▶ _WORK INSTRUCTION_: Below are records; count the lines that contain "binder" and state only that count.

▶ _GIVEN DATA_:

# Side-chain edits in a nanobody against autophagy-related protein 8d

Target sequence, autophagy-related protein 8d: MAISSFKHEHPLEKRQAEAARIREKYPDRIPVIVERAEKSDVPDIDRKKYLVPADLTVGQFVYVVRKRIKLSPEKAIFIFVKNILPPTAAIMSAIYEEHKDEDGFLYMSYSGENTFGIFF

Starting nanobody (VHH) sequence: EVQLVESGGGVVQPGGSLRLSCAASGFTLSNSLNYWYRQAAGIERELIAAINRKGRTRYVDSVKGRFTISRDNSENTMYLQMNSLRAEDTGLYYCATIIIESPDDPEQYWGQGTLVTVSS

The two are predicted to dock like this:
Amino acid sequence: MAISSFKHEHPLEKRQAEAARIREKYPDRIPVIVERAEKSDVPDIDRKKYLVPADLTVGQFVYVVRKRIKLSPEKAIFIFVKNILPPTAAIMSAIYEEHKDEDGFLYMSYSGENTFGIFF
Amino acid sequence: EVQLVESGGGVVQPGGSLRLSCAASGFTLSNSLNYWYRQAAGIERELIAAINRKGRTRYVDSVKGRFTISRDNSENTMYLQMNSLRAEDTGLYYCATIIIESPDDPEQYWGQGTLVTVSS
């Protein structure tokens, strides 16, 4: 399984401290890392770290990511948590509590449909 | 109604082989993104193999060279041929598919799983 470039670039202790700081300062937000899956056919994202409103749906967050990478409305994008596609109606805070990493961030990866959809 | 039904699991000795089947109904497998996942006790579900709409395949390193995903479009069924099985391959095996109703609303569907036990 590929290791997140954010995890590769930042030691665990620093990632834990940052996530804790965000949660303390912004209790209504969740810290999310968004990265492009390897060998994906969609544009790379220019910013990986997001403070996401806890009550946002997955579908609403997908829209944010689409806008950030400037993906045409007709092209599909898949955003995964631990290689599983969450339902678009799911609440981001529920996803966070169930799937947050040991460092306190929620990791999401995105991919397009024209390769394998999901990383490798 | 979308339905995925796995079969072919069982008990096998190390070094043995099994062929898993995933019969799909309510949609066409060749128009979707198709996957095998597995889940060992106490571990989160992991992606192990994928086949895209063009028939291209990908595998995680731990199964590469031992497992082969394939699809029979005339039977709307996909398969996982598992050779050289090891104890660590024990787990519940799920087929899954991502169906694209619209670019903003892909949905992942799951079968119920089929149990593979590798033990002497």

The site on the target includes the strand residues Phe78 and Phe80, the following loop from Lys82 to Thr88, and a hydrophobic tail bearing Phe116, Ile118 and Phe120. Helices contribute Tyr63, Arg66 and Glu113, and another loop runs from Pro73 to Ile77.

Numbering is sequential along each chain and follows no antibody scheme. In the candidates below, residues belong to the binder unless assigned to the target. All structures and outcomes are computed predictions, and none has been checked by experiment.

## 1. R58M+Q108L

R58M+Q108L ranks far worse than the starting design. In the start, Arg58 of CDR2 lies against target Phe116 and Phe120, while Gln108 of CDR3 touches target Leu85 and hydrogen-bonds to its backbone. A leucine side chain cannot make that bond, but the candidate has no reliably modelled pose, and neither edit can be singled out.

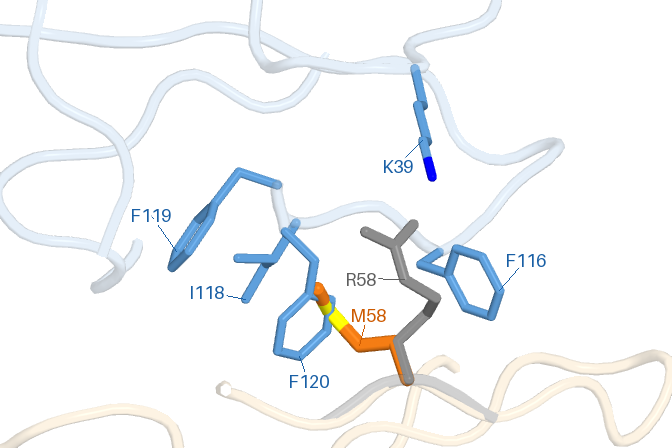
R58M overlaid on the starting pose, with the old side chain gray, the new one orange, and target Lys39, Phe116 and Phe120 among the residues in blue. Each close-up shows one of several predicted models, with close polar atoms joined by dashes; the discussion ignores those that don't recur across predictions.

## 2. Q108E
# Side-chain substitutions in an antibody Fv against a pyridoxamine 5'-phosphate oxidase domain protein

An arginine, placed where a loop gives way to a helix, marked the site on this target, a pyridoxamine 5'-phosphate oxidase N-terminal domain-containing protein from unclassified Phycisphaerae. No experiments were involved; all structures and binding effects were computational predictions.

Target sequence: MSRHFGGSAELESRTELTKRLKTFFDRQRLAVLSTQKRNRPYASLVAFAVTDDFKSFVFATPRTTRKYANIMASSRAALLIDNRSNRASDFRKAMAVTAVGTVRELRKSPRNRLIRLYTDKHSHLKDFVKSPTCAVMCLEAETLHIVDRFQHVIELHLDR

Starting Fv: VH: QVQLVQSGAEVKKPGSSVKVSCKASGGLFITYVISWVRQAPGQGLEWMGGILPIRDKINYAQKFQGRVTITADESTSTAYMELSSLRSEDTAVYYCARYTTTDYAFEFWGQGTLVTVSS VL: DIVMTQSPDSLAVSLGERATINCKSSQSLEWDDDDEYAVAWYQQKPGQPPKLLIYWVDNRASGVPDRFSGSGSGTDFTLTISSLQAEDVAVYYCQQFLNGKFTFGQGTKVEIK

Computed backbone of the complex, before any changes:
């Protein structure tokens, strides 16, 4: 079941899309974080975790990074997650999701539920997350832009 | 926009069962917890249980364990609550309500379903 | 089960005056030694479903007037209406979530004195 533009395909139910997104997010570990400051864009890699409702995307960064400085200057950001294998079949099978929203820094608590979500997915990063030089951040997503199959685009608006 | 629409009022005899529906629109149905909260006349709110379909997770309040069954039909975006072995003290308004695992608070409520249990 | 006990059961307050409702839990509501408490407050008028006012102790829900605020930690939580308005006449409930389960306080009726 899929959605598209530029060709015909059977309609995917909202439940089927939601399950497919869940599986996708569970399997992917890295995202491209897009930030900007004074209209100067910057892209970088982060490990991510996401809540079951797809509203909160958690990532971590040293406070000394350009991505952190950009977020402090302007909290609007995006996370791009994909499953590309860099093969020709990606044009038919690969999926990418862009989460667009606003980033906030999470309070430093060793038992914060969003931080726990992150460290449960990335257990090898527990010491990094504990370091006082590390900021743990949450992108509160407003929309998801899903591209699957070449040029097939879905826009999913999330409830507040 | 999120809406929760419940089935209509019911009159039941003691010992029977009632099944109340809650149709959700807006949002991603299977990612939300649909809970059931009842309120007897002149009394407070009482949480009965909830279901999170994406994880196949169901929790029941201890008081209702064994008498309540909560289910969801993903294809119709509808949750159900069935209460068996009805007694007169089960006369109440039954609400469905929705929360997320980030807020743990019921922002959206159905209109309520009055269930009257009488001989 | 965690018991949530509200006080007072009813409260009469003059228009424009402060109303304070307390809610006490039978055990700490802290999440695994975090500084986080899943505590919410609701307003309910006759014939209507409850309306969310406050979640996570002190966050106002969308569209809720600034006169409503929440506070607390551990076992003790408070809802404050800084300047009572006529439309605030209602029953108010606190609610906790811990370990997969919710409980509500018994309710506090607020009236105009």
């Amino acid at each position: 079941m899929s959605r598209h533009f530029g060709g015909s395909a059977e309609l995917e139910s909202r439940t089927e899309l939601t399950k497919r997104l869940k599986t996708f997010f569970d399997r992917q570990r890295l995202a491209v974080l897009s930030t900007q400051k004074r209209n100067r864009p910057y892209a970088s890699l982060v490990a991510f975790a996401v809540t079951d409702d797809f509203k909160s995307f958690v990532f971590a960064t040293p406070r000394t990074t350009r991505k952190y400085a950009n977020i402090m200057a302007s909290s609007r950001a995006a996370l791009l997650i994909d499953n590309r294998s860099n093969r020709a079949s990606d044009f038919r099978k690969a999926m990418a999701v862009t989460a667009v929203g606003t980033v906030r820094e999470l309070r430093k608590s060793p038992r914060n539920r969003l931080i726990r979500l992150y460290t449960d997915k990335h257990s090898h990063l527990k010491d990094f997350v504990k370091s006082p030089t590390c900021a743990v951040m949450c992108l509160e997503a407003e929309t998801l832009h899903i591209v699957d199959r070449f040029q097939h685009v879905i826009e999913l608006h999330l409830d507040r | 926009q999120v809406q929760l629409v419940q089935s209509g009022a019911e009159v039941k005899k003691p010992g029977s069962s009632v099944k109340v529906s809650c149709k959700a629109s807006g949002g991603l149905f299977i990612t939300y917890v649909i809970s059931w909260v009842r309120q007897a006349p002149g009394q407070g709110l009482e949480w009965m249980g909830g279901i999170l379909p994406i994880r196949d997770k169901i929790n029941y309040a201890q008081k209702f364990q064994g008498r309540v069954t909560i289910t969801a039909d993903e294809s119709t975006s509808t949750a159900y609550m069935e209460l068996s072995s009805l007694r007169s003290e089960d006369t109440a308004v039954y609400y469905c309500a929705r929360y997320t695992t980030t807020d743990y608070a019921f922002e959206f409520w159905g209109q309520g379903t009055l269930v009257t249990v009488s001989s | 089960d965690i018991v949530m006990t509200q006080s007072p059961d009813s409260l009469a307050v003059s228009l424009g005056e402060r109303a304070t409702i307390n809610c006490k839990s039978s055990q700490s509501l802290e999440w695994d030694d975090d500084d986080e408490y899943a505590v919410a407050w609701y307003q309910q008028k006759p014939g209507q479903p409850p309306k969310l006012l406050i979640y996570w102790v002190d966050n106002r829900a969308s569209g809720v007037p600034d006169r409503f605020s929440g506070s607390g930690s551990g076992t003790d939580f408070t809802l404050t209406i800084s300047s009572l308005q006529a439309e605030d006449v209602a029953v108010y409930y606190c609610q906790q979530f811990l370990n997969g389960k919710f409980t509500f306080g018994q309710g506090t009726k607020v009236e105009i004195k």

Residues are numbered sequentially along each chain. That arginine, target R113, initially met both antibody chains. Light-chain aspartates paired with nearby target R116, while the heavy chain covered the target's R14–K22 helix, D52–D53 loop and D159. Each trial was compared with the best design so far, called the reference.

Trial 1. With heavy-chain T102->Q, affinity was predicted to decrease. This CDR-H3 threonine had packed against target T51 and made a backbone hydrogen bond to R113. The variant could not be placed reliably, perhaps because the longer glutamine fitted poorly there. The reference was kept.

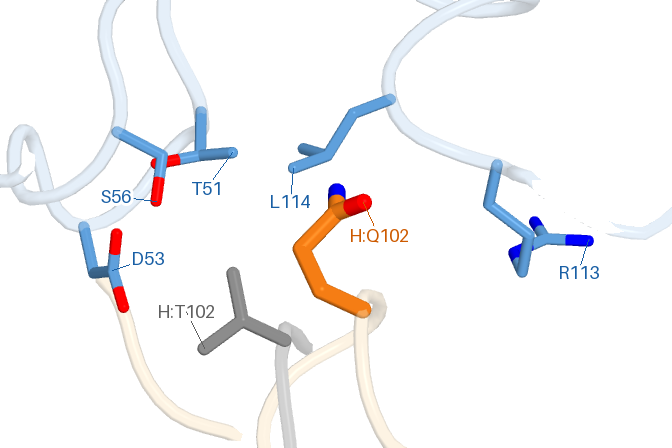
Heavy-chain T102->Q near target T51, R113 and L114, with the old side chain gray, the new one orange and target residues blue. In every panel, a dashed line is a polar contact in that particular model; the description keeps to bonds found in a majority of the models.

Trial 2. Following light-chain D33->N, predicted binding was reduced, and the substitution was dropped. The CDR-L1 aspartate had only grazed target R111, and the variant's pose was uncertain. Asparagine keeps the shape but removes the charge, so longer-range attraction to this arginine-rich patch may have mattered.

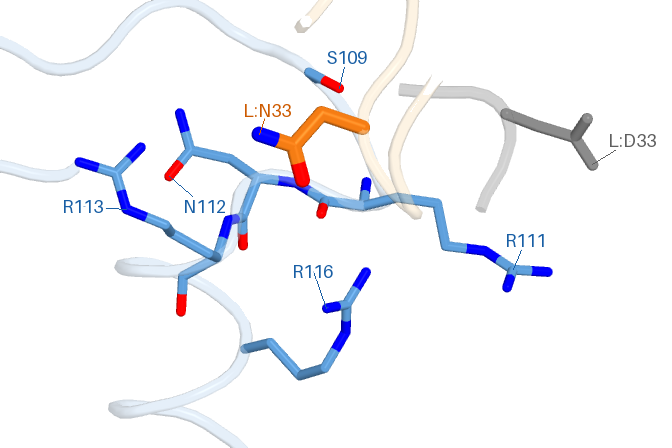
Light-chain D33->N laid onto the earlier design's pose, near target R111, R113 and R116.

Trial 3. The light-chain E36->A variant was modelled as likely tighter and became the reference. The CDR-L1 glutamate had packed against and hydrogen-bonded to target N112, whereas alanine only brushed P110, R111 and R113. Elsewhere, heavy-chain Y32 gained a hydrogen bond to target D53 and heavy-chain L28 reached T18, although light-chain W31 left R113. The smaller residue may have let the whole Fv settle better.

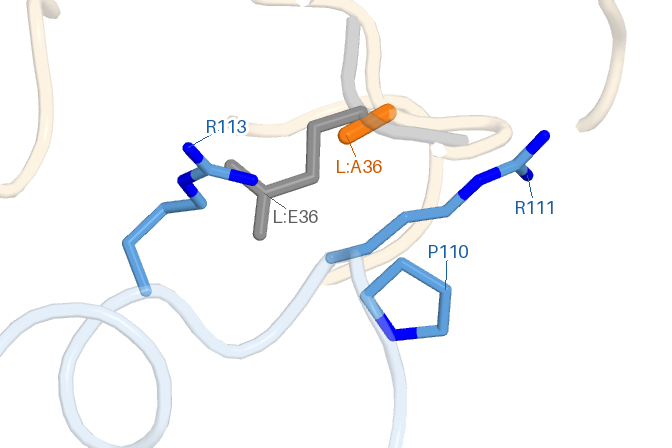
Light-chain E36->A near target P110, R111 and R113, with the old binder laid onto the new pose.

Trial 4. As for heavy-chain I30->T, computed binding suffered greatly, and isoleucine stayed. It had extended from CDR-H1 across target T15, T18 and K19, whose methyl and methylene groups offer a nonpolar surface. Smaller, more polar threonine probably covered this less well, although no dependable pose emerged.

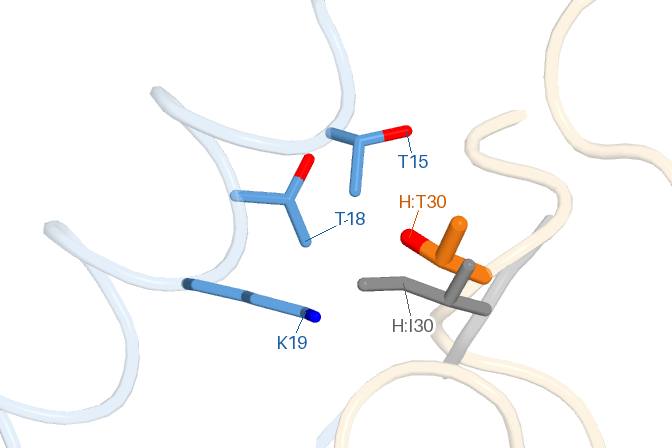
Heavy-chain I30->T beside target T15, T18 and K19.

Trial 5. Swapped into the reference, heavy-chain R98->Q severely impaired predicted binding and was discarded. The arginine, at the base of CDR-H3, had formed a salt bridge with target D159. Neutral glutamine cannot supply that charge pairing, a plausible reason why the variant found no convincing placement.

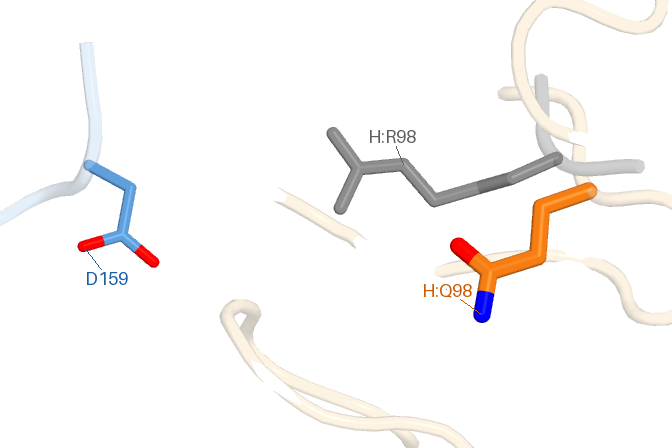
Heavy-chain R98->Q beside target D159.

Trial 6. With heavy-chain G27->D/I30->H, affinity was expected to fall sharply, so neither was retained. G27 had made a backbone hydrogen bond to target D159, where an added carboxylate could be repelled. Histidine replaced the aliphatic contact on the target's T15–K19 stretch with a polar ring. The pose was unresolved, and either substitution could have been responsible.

▶ _RESPONSE TO THE EXERCISE_: 2